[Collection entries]

________________________

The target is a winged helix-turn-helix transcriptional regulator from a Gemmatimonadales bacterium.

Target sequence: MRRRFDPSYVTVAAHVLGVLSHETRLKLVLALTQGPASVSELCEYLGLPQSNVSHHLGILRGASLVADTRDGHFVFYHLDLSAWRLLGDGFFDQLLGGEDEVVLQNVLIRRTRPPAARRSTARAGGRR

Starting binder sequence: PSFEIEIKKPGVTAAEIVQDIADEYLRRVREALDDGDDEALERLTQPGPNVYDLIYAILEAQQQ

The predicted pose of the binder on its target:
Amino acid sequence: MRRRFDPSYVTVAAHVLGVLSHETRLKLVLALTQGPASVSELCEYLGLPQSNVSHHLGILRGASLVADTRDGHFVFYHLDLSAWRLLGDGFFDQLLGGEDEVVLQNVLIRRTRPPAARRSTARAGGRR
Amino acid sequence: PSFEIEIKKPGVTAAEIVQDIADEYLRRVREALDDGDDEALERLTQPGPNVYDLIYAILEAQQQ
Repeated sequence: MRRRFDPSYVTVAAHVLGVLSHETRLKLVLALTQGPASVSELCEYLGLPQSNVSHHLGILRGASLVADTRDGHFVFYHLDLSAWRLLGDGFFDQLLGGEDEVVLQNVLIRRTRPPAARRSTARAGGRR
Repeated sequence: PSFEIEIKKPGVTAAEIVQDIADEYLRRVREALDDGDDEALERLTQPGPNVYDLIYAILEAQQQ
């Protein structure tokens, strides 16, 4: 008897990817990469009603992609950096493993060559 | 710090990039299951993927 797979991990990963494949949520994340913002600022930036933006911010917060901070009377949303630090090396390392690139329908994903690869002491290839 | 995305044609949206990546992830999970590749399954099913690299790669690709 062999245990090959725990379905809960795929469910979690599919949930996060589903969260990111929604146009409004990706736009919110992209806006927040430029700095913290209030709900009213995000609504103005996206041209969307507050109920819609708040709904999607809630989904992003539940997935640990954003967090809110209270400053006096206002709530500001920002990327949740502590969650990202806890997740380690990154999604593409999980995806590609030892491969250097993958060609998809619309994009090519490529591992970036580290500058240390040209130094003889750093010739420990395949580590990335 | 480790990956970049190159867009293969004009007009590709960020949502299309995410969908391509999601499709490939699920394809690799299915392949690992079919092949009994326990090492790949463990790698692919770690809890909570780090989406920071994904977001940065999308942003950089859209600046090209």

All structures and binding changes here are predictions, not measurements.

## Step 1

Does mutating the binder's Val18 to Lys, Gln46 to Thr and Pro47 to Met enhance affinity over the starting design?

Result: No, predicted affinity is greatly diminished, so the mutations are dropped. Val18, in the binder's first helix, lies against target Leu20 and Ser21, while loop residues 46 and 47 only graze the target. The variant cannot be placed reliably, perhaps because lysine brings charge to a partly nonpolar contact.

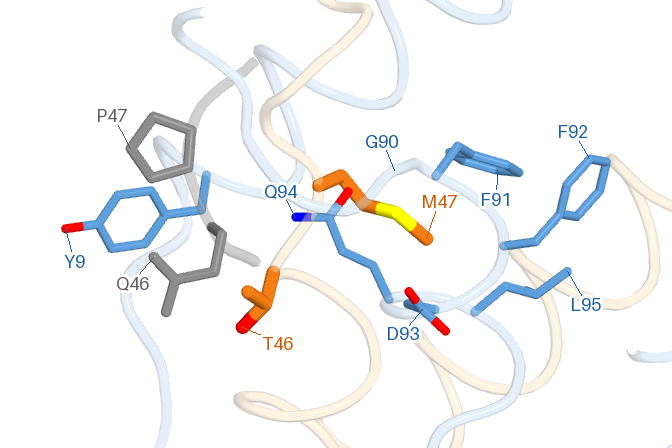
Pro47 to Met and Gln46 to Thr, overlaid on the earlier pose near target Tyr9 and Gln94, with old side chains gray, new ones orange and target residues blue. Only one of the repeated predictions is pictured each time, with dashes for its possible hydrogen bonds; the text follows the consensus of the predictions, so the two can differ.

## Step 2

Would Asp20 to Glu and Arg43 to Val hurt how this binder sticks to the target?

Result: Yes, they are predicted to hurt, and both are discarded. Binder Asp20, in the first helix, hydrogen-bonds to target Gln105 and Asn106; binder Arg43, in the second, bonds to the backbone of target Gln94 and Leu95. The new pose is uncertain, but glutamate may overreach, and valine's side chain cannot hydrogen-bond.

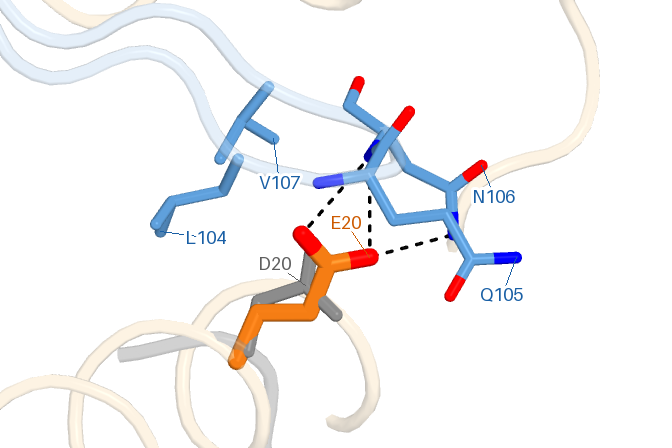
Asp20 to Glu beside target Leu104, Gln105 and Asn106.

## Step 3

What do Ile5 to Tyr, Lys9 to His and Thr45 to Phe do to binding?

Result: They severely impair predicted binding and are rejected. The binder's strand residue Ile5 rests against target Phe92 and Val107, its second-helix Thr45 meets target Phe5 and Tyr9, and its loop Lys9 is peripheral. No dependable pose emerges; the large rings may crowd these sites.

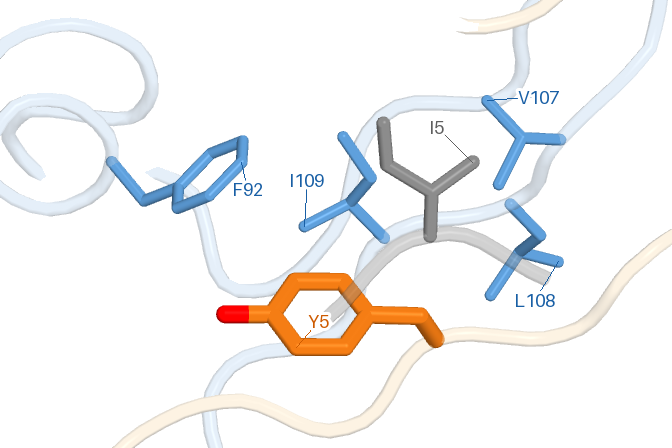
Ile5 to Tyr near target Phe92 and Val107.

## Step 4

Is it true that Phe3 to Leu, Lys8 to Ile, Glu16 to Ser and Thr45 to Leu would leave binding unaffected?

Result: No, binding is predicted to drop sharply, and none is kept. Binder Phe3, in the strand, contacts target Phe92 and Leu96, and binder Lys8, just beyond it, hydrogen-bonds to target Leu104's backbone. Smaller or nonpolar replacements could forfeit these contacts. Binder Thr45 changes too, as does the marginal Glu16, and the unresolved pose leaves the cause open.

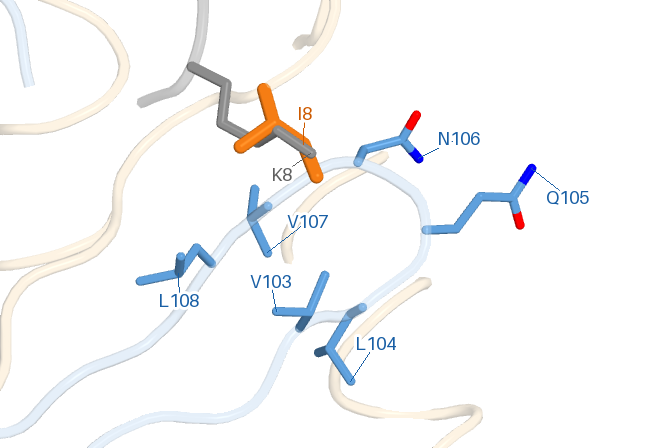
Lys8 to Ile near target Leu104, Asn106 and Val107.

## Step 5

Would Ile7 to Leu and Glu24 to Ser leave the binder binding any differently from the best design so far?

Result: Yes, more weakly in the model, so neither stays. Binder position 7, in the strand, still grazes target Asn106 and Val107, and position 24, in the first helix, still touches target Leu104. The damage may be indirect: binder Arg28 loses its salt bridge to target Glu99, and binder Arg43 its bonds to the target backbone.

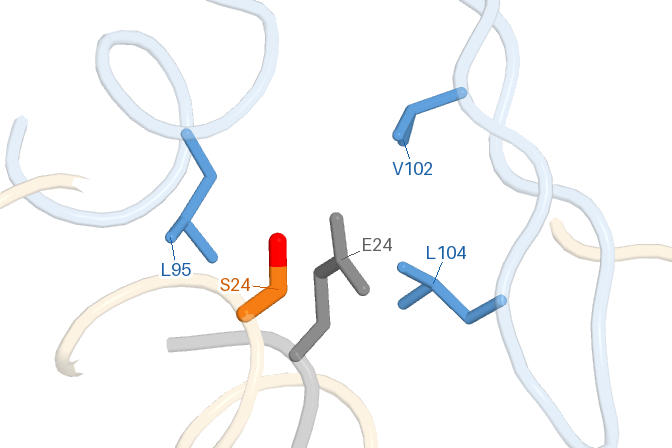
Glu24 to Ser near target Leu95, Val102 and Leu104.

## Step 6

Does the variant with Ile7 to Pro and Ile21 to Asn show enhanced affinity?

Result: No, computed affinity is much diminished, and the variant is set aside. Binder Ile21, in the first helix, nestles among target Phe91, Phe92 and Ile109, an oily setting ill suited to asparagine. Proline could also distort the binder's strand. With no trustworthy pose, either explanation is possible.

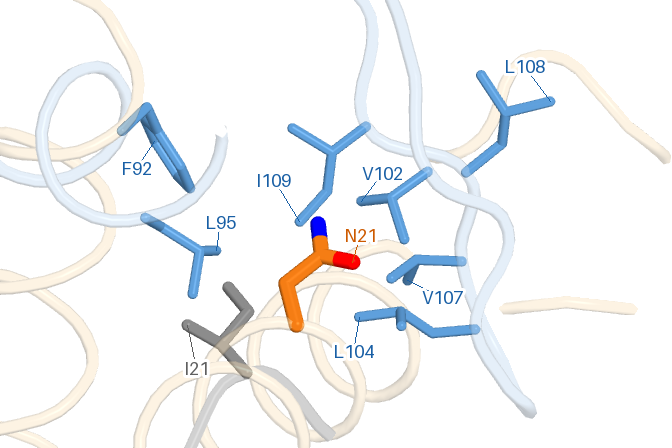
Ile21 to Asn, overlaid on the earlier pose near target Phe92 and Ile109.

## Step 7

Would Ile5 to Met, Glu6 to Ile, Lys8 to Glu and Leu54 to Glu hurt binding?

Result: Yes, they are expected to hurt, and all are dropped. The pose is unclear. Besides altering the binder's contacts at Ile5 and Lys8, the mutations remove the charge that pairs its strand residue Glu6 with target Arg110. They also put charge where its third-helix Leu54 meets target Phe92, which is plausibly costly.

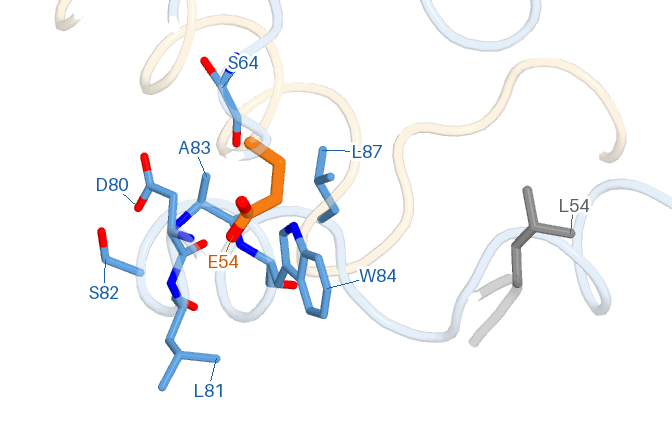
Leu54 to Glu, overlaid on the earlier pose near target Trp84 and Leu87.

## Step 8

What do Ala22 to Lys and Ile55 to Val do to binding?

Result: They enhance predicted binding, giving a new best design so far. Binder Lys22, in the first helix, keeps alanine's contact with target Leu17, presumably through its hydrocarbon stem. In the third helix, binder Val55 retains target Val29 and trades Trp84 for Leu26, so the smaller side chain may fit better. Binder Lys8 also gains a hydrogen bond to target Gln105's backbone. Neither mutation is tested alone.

________________________

The problem:
Your answer is an exact copy of the records above, stripped of pictures.

Exercise output:
The target is a winged helix-turn-helix transcriptional regulator from a Gemmatimonadales bacterium.

Target sequence: MRRRFDPSYVTVAAHVLGVLSHETRLKLVLALTQGPASVSELCEYLGLPQSNVSHHLGILRGASLVADTRDGHFVFYHLDLSAWRLLGDGFFDQLLGGEDEVVLQNVLIRRTRPPAARRSTARAGGRR

Starting binder sequence: PSFEIEIKKPGVTAAEIVQDIADEYLRRVREALDDGDDEALERLTQPGPNVYDLIYAILEAQQQ

The predicted pose of the binder on its target:
Amino acid sequence: MRRRFDPSYVTVAAHVLGVLSHETRLKLVLALTQGPASVSELCEYLGLPQSNVSHHLGILRGASLVADTRDGHFVFYHLDLSAWRLLGDGFFDQLLGGEDEVVLQNVLIRRTRPPAARRSTARAGGRR
Amino acid sequence: PSFEIEIKKPGVTAAEIVQDIADEYLRRVREALDDGDDEALERLTQPGPNVYDLIYAILEAQQQ
Repeated sequence: MRRRFDPSYVTVAAHVLGVLSHETRLKLVLALTQGPASVSELCEYLGLPQSNVSHHLGILRGASLVADTRDGHFVFYHLDLSAWRLLGDGFFDQLLGGEDEVVLQNVLIRRTRPPAARRSTARAGGRR
Repeated sequence: PSFEIEIKKPGVTAAEIVQDIADEYLRRVREALDDGDDEALERLTQPGPNVYDLIYAILEAQQQ
């Protein structure tokens, strides 16, 4: 008897990817990469009603992609950096493993060559 | 710090990039299951993927 797979991990990963494949949520994340913002600022930036933006911010917060901070009377949303630090090396390392690139329908994903690869002491290839 | 995305044609949206990546992830999970590749399954099913690299790669690709 062999245990090959725990379905809960795929469910979690599919949930996060589903969260990111929604146009409004990706736009919110992209806006927040430029700095913290209030709900009213995000609504103005996206041209969307507050109920819609708040709904999607809630989904992003539940997935640990954003967090809110209270400053006096206002709530500001920002990327949740502590969650990202806890997740380690990154999604593409999980995806590609030892491969250097993958060609998809619309994009090519490529591992970036580290500058240390040209130094003889750093010739420990395949580590990335 | 480790990956970049190159867009293969004009007009590709960020949502299309995410969908391509999601499709490939699920394809690799299915392949690992079919092949009994326990090492790949463990790698692919770690809890909570780090989406920071994904977001940065999308942003950089859209600046090209």

All structures and binding changes here are predictions, not measurements.

## Step 1

Does mutating the binder's Val18 to Lys, Gln46 to Thr and Pro47 to Met enhance affinity over the starting design?

Result: No, predicted affinity is greatly diminished, so the mutations are dropped. Val18, in the binder's first helix, lies against target Leu20 and Ser21, while loop residues 46 and 47 only graze the target. The variant cannot be placed reliably, perhaps because lysine brings charge to a partly nonpolar contact.

Pro47 to Met and Gln46 to Thr, overlaid on the earlier pose near target Tyr9 and Gln94, with old side chains gray, new ones orange and target residues blue. Only one of the repeated predictions is pictured each time, with dashes for its possible hydrogen bonds; the text follows the consensus of the predictions, so the two can differ.

## Step 2

Would Asp20 to Glu and Arg43 to Val hurt how this binder sticks to the target?

Result: Yes, they are predicted to hurt, and both are discarded. Binder Asp20, in the first helix, hydrogen-bonds to target Gln105 and Asn106; binder Arg43, in the second, bonds to the backbone of target Gln94 and Leu95. The new pose is uncertain, but glutamate may overreach, and valine's side chain cannot hydrogen-bond.

Asp20 to Glu beside target Leu104, Gln105 and Asn106.

## Step 3

What do Ile5 to Tyr, Lys9 to His and Thr45 to Phe do to binding?

Result: They severely impair predicted binding and are rejected. The binder's strand residue Ile5 rests against target Phe92 and Val107, its second-helix Thr45 meets target Phe5 and Tyr9, and its loop Lys9 is peripheral. No dependable pose emerges; the large rings may crowd these sites.

Ile5 to Tyr near target Phe92 and Val107.

## Step 4

Is it true that Phe3 to Leu, Lys8 to Ile, Glu16 to Ser and Thr45 to Leu would leave binding unaffected?

Result: No, binding is predicted to drop sharply, and none is kept. Binder Phe3, in the strand, contacts target Phe92 and Leu96, and binder Lys8, just beyond it, hydrogen-bonds to target Leu104's backbone. Smaller or nonpolar replacements could forfeit these contacts. Binder Thr45 changes too, as does the marginal Glu16, and the unresolved pose leaves the cause open.

Lys8 to Ile near target Leu104, Asn106 and Val107.

## Step 5

Would Ile7 to Leu and Glu24 to Ser leave the binder binding any differently from the best design so far?

Result: Yes, more weakly in the model, so neither stays. Binder position 7, in the strand, still grazes target Asn106 and Val107, and position 24, in the first helix, still touches target Leu104. The damage may be indirect: binder Arg28 loses its salt bridge to target Glu99, and binder Arg43 its bonds to the target backbone.

Glu24 to Ser near target Leu95, Val102 and Leu104.

## Step 6

Does the variant with Ile7 to Pro and Ile21 to Asn show enhanced affinity?

Result: No, computed affinity is much diminished, and the variant is set aside. Binder Ile21, in the first helix, nestles among target Phe91, Phe92 and Ile109, an oily setting ill suited to asparagine. Proline could also distort the binder's strand. With no trustworthy pose, either explanation is possible.

Ile21 to Asn, overlaid on the earlier pose near target Phe92 and Ile109.

## Step 7

Would Ile5 to Met, Glu6 to Ile, Lys8 to Glu and Leu54 to Glu hurt binding?

Result: Yes, they are expected to hurt, and all are dropped. The pose is unclear. Besides altering the binder's contacts at Ile5 and Lys8, the mutations remove the charge that pairs its strand residue Glu6 with target Arg110. They also put charge where its third-helix Leu54 meets target Phe92, which is plausibly costly.

Leu54 to Glu, overlaid on the earlier pose near target Trp84 and Leu87.

## Step 8

What do Ala22 to Lys and Ile55 to Val do to binding?

Result: They enhance predicted binding, giving a new best design so far. Binder Lys22, in the first helix, keeps alanine's contact with target Leu17, presumably through its hydrocarbon stem. In the third helix, binder Val55 retains target Val29 and trades Trp84 for Leu26, so the smaller side chain may fit better. Binder Lys8 also gains a hydrogen bond to target Gln105's backbone. Neither mutation is tested alone.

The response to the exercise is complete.